WHAT IS BEING ASKED:
Please write out, exactly as they appear, the line containing "A: The modelled" and every line after it to the end of the records, and nothing more.

DATA FOR THIS EXERCISE:
* * * *

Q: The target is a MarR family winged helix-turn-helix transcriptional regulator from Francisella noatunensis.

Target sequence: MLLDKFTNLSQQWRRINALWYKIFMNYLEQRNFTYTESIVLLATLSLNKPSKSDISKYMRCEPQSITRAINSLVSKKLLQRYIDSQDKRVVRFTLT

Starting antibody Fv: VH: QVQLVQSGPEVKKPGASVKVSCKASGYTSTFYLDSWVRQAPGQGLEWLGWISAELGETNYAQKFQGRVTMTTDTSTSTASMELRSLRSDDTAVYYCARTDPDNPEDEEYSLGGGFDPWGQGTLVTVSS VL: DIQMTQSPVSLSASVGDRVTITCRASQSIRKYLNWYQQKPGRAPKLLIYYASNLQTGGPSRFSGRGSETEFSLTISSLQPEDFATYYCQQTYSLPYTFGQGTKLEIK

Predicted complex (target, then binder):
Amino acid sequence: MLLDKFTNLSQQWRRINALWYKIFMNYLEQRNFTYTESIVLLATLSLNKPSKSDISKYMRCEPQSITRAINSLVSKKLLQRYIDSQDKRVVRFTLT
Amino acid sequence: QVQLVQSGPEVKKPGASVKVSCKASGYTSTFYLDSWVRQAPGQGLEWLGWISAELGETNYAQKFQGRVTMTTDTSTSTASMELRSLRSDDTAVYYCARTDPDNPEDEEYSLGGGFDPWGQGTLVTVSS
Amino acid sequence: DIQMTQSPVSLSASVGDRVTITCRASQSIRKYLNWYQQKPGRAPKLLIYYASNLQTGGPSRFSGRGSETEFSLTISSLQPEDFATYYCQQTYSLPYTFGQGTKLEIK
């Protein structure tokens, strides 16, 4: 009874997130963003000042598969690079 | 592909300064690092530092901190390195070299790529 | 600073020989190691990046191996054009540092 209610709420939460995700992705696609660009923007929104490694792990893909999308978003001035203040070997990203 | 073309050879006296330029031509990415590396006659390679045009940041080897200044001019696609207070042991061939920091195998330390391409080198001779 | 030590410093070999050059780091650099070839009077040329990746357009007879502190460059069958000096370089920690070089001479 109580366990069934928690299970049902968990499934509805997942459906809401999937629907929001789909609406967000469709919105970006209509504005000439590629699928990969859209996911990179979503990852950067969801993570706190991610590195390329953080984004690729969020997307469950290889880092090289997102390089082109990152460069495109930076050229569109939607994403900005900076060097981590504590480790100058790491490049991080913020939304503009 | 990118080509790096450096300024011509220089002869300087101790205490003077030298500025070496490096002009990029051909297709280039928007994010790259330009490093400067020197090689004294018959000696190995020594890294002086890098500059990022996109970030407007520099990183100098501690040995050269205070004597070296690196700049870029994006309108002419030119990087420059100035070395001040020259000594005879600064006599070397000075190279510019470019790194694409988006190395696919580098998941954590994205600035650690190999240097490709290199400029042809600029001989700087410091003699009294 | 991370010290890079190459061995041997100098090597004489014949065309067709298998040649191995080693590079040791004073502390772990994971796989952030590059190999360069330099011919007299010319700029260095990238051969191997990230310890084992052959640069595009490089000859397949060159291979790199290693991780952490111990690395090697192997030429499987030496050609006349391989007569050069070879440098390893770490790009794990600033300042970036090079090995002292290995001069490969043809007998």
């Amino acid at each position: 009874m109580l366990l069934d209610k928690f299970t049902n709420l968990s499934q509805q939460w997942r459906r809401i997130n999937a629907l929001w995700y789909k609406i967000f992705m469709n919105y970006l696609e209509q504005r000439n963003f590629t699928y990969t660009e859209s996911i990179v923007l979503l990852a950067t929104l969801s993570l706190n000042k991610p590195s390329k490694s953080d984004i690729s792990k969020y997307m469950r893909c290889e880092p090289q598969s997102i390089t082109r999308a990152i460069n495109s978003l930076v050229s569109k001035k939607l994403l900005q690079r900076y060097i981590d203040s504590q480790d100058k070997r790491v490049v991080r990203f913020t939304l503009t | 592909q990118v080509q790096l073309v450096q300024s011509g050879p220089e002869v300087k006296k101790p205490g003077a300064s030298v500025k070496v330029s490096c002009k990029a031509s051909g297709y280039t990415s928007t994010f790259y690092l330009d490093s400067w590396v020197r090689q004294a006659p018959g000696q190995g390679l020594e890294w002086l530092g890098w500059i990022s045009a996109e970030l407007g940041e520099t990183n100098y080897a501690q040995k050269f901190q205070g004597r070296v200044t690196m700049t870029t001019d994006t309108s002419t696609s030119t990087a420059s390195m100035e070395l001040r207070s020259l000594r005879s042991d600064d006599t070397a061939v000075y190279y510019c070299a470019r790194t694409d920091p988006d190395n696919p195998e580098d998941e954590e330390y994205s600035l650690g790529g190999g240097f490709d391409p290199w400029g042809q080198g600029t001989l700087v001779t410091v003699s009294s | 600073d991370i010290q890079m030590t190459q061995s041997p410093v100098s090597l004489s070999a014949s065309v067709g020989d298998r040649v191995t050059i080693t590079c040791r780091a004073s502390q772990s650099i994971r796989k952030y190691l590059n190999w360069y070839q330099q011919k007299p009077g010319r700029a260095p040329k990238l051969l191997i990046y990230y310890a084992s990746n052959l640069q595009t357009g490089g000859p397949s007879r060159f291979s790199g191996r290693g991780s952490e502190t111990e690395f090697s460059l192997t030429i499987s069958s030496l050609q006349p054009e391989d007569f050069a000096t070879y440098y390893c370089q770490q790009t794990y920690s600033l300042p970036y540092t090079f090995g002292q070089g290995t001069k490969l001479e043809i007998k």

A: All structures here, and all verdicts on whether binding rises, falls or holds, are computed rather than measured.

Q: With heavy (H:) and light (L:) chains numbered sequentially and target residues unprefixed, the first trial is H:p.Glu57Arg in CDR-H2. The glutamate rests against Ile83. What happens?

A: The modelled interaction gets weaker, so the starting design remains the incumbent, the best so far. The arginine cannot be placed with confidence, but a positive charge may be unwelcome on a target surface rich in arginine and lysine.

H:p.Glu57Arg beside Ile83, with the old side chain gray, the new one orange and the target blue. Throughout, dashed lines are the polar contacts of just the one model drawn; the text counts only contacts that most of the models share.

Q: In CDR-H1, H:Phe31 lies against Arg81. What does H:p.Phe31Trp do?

* * * *

EXPECTED ANSWER:
A: The modelled interaction gets weaker, so the starting design remains the incumbent, the best so far. The arginine cannot be placed with confidence, but a positive charge may be unwelcome on a target surface rich in arginine and lysine.

H:p.Glu57Arg beside Ile83, with the old side chain gray, the new one orange and the target blue. Throughout, dashed lines are the polar contacts of just the one model drawn; the text counts only contacts that most of the models share.

Q: In CDR-H1, H:Phe31 lies against Arg81. What does H:p.Phe31Trp do?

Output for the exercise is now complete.